PHOTO: African hospital

While in Kpando, Schaeffer volunteered at the HardtHaven Children’s Home, an orphanage and rehab facility, took emergency medical services (EMS) calls for the Ghanaian National Ambulance Service, and worked at the St. Patrick Hospital. “It was a great experience to participate in the same jobs that I do here in the states in a developing nation,” said Schaeffer. “The hospital I worked in was constantly low on supplies, so I learned how to evaluate and diagnose patients simply off symptomatology and physical assessment alone.” Without continuous supplies or technologies like antiseptics, medications, blood tests, radiology, or even gloves, medical experts in Ghana have found other means to help their citizens. “I am so impressed with what those nurses and doctors accomplish with what they have,” Schaeffer continued. “The whole experience gave me a deeper sense of the true differences between medicine in America versus medicine in Ghana.”

One experience in particular that stood out to Schaeffer was helping a man who had previously been bound to his house for six years due to a large growth on his foot preventing him from walking. “I remember feeling lost and confused as to how to help this man as a lone American in a rural village with minimal supplies,” said Schaeffer. “I could feel the pressure and burden placed on me by this man’s faith in my ability to help him.” Not knowing what else to do, Schaeffer took a photo of the growth and asked for others’ help at St.
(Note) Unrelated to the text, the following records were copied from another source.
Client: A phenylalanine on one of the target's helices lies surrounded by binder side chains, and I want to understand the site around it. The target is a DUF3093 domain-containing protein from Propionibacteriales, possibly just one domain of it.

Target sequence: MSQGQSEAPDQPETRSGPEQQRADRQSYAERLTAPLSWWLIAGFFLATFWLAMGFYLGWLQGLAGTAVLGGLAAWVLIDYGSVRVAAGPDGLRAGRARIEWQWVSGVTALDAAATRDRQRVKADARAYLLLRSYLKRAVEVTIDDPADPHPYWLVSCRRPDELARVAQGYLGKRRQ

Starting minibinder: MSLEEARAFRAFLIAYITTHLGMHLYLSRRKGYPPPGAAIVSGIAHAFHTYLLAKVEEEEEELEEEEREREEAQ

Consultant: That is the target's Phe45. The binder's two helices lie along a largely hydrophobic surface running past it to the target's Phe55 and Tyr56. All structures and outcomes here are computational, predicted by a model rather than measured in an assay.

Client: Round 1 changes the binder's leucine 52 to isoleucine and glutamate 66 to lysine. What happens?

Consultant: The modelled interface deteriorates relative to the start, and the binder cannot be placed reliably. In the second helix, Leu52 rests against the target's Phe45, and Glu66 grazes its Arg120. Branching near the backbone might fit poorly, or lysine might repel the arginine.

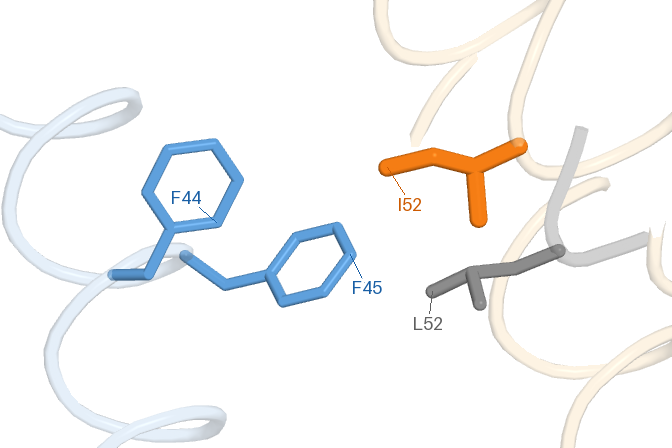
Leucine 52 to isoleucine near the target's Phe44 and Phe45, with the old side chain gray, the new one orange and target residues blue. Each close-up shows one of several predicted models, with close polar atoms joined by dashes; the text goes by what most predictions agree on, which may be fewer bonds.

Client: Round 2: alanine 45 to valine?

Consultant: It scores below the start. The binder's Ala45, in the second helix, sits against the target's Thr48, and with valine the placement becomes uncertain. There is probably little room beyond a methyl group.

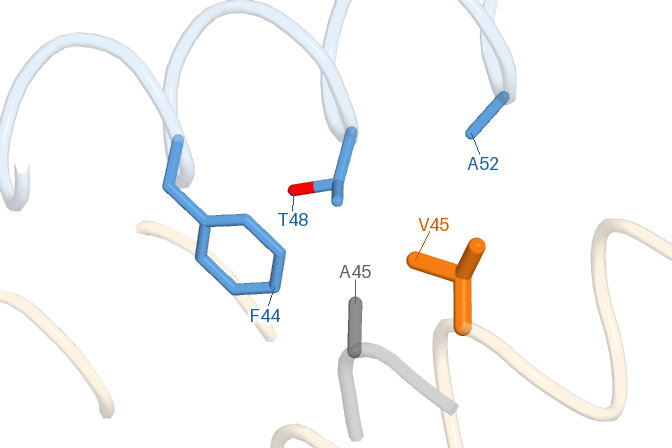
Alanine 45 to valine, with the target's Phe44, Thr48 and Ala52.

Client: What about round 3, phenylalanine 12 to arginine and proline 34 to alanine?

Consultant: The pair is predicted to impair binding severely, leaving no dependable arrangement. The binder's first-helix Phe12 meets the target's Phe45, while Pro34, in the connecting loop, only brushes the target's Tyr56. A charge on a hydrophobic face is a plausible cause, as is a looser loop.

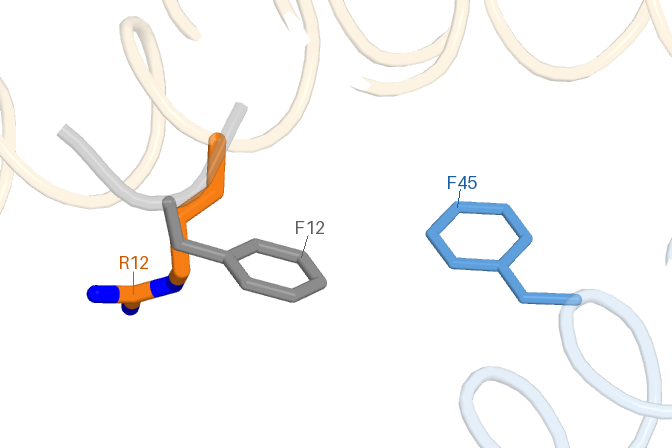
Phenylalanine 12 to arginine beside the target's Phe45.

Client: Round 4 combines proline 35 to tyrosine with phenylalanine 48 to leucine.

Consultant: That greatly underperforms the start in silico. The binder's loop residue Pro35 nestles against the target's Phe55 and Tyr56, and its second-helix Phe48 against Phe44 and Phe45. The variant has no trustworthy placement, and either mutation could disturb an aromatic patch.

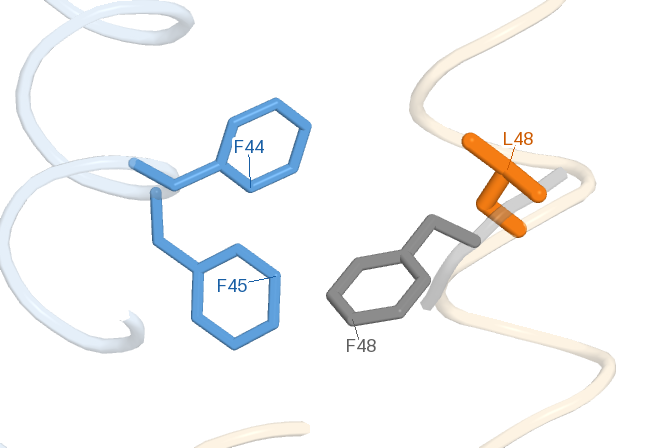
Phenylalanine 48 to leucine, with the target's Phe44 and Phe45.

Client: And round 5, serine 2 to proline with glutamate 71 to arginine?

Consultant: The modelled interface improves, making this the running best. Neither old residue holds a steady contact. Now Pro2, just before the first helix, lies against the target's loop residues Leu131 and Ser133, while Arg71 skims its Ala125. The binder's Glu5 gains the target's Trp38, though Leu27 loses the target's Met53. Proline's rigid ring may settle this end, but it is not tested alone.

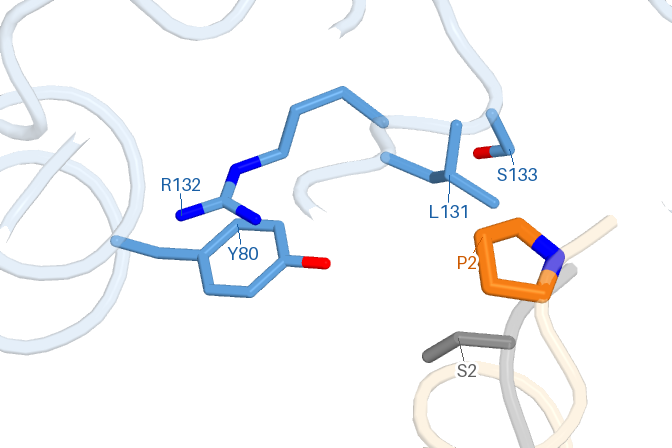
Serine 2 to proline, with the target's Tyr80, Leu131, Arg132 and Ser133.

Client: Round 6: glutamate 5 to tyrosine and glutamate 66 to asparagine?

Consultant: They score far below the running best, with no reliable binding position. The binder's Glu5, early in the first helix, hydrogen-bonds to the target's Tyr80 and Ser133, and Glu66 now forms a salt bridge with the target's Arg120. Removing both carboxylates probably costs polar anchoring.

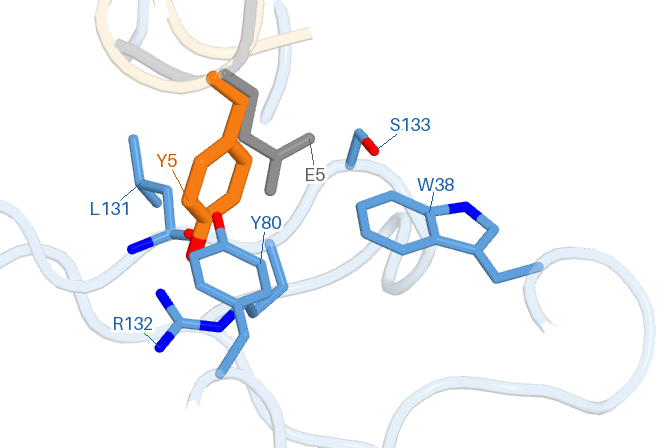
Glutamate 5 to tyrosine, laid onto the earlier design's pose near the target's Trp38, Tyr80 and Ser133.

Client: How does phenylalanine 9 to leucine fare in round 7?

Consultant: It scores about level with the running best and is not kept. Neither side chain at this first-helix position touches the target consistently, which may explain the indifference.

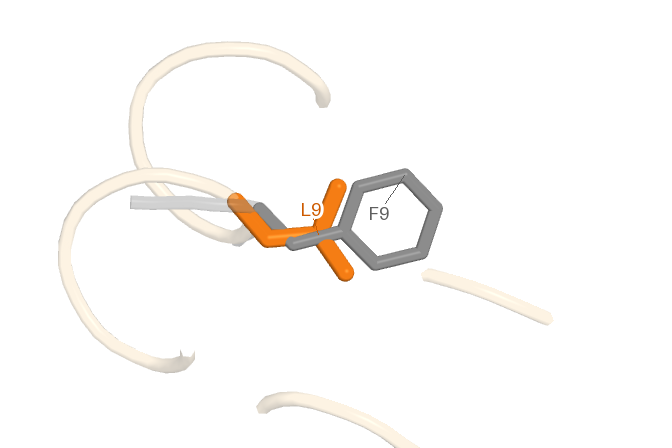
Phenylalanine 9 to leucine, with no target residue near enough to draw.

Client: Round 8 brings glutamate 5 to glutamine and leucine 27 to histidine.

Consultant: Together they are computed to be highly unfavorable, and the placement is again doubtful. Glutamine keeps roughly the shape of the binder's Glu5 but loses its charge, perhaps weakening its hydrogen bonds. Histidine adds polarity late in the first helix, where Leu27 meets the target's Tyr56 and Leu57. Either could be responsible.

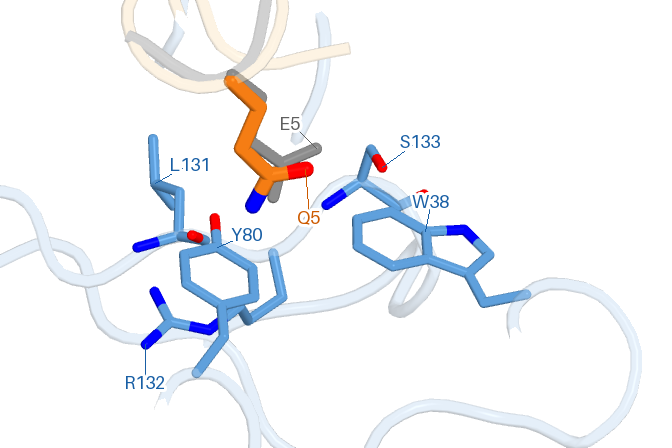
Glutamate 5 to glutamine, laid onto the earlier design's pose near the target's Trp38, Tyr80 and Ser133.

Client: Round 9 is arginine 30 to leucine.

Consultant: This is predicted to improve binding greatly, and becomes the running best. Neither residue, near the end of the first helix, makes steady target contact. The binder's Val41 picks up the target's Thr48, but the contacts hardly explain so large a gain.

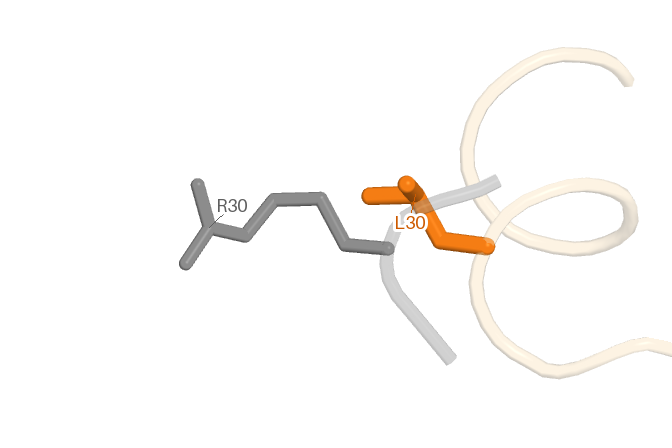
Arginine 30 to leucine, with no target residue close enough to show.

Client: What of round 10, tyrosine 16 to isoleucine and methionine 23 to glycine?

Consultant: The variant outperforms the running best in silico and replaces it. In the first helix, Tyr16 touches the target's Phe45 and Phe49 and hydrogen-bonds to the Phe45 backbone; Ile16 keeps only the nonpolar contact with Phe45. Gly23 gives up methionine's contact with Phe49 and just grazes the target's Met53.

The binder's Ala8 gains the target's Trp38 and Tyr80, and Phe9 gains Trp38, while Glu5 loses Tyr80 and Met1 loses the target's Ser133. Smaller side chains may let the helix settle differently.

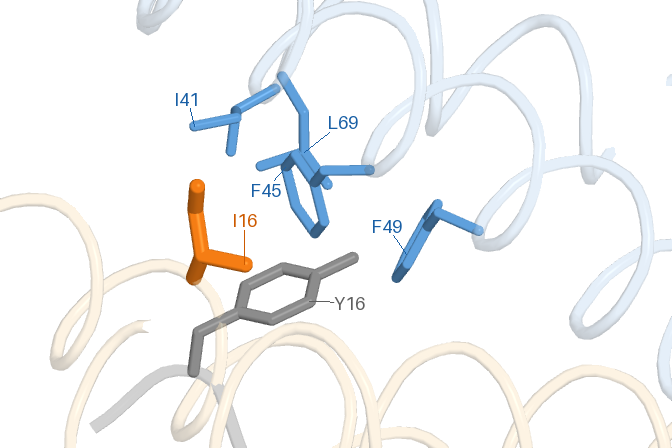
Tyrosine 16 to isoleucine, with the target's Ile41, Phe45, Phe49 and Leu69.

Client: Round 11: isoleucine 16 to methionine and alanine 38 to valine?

Patrick’s Hospital. Luckily, a nurse that used to work in a dermatology clinic recognized the growth as a Buruli Ulcer; a mycobacterium that is indigenous to a few tropical areas through the world.

Knowing what the problem was, Schaeffer was able to enroll the man into the national health insurance plan and get help from a group of American dermatologists and plastic surgeons treating patients in the region. The man received a full evaluation, amputation of the infected limb, and rehabilitation after the surgery. “The man now gets around using crutches and works to make an income, which is a huge improvement from his previous state where he didn’t leave his house,” Schaeffer continued. “This really made me understand that I was able to make a tangible difference in someone's life, and that even though I felt overwhelmed at first, I was able to make a huge impact in the man’s quality of life.” 

PHOTO: African child

Schaeffer has already established plans with UNiTED to return to Ghana after graduation. “I am set to return for a six month project creating a boat ambulance system to fulfill the great need for access to healthcare on the island communities in Kpando and along the Volta River,” explained Schaeffer. “I am taking eight Harrisonburg Rescue Squad members with me, each for three week increments, to assist with varying parts of the project design and implementation.” Schaeffer will also be taking a greater role in UNiTED, helping to organize the experiences and projects for other incoming volunteers.

After returning from this project, Schaeffer plans to apply to medical schools to continue his education. While he is not completely sure what will happen after that, he has not ruled out the possibility of permanently moving to another country to practice medicine. “My experience of working in Ghana helped me gain a better sense of myself and my place in our world, as well as a greater confidence in my ability to be independent outside of my comfort zone,” Schaeffer added. “I hope that other JMU students and Americans can become more worldly and aware of our extended family on this planet.”